Remembering Kees Westermann and his impact on the HHT community
In memoriam, Kees Westermann
In February this year, Kees Westermann passed away quite unexpectedly, at the age of 85 years.
Kees started to work in the St. Antonius Hospital in Utrecht / Nieuwegein (the Netherlands) as a pulmonologist in 1978. He was a passionate pulmonologist, with a broad interest, much more than only medical issues. He was a social man and on almost every subject, he had a story to tell. At the end of the eighties, he became interested in HHT and more and more HHT patients came to the St. Antonius Hospital. He visited Bob White, who brought him in contact with Cure HHT, at that time under the name ‘International HHT Foundation Inc.’. With his enthusiasm, Kees managed to form a multidisciplinary team for HHT at the beginning of the nineties, which was actually the start of the HHT Center of the St. Antonius Hospital, currently the only recognized HHT Center in the Netherlands.
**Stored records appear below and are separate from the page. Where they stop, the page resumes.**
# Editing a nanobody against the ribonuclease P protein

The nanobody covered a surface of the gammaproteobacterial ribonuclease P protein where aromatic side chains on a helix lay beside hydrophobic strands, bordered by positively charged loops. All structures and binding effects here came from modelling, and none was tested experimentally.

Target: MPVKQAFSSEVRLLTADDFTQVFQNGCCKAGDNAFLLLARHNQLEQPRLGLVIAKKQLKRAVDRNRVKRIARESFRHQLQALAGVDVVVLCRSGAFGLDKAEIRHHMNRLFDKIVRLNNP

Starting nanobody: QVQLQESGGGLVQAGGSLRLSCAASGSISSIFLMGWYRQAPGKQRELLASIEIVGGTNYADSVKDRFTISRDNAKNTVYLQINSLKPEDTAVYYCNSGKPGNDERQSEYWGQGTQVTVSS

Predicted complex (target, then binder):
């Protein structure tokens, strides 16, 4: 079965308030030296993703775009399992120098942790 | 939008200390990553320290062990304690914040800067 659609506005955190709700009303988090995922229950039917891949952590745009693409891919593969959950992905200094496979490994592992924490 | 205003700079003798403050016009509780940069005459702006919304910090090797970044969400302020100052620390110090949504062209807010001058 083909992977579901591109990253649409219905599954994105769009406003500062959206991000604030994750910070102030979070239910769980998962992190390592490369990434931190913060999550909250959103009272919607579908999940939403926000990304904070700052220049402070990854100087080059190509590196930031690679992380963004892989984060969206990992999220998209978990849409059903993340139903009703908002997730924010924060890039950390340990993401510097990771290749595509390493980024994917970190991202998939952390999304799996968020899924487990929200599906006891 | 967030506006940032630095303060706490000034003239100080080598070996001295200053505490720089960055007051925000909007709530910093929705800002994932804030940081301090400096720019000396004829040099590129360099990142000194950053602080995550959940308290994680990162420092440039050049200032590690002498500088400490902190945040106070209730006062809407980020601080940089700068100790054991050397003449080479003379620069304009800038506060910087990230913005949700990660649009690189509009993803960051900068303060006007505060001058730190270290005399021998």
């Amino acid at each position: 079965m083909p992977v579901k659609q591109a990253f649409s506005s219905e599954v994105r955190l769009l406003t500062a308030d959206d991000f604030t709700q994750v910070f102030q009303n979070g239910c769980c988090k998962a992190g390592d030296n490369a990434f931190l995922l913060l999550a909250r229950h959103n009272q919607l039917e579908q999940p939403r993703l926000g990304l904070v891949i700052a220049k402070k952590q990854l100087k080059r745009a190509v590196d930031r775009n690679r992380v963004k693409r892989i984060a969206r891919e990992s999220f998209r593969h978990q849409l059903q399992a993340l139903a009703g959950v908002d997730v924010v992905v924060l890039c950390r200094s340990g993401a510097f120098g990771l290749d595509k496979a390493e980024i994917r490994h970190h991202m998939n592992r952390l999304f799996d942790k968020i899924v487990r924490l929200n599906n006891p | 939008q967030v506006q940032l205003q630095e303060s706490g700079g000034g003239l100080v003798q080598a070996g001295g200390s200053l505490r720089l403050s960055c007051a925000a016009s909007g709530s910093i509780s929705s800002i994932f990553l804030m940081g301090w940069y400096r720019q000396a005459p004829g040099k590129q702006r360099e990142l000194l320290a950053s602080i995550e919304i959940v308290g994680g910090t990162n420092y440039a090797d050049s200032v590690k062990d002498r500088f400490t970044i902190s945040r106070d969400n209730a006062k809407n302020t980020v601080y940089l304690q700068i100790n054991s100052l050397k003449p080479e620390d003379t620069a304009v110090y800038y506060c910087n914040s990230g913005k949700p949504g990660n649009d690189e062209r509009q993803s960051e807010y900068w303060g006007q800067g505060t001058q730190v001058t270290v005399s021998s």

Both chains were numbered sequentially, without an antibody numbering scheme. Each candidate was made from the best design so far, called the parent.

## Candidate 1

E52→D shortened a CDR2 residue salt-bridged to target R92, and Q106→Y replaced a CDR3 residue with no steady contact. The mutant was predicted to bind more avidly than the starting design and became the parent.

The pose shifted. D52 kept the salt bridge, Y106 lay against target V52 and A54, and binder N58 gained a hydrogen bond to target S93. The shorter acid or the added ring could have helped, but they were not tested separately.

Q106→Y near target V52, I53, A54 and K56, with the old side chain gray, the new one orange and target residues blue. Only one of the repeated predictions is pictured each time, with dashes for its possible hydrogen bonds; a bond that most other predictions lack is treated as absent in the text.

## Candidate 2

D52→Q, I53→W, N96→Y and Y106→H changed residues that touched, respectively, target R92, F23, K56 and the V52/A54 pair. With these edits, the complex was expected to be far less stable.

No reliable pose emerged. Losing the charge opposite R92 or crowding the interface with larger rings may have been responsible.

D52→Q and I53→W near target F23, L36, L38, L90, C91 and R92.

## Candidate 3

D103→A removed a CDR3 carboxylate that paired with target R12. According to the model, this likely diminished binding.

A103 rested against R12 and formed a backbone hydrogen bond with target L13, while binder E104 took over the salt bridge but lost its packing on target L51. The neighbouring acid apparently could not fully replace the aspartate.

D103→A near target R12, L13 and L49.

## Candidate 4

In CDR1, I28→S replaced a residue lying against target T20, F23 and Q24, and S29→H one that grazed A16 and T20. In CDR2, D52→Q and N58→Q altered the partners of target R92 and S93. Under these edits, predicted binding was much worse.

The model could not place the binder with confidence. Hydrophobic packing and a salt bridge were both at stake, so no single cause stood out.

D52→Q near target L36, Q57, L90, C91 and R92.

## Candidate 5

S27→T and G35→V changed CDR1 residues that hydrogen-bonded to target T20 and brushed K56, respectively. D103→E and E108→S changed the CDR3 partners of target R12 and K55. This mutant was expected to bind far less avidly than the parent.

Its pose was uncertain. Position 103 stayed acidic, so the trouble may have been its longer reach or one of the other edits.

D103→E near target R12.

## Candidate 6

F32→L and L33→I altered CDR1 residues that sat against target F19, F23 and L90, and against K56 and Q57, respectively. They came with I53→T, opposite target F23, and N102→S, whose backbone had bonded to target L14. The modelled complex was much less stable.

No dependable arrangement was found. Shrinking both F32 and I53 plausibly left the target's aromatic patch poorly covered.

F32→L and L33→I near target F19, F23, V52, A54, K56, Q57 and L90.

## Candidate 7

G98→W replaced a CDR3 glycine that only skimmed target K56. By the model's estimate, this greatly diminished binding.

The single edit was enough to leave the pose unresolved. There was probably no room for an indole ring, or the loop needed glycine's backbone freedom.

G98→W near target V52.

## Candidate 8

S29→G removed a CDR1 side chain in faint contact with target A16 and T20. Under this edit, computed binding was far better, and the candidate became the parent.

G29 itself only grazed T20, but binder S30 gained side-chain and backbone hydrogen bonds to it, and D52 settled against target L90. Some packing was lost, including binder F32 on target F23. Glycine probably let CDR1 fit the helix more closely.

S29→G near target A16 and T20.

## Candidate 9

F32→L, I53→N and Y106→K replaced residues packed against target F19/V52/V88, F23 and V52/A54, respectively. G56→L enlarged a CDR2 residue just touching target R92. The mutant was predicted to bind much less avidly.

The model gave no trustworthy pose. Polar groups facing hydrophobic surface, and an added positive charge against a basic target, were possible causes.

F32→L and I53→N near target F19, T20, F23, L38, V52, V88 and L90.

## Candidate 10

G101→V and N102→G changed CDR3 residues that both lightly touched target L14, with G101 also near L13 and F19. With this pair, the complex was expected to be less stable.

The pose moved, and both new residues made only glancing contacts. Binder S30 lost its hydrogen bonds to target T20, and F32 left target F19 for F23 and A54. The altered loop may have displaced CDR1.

Kees was part of the small international group of pioneers in HHT care and research, amongst them Bob White, Peter Terry, Doug Marchuk, Michelle Letarte, Henri Plauchu, Elisabetta Buscarini, Paul Vase, Mike Hughes, and Claire Shovlin. He joined the very first international HHT Conference in Edinburgh in 1996 and organized the second one, in 1997, in Curacao. He also organized the international conference in 2003 in Bonaire, for a much larger group than in 1997. He belonged to the first members of the Global Research and Medical Advisory Board of Cure HHT.
He performed clinical research in the St. Antonius Hospital and for molecular-biological research, he started collaboration with the team of prof. Christine Mummery – a collaboration that still exists. He was involved in the start of a patient organization in the Netherlands in the nineties. When he retired in 2003, he was awarded knight in the Order of the Netherlands Lion, because of all his efforts for the Dutch patients with HHT.
After his retirement, he continued working for the HHT Center for more than 10 years– mostly in research activities and communication. Last but not least: every year he organized a meeting of the HHT team (inclusive of the researchers from the LUMC) on his island in Loosdrecht.
The HHT team of the St. Antonius Hospital is thankful for all Kees has done for the HHT Center and the patients with HHT. We will miss him, and our thoughts go to the relatives of Kees: we wish them strength.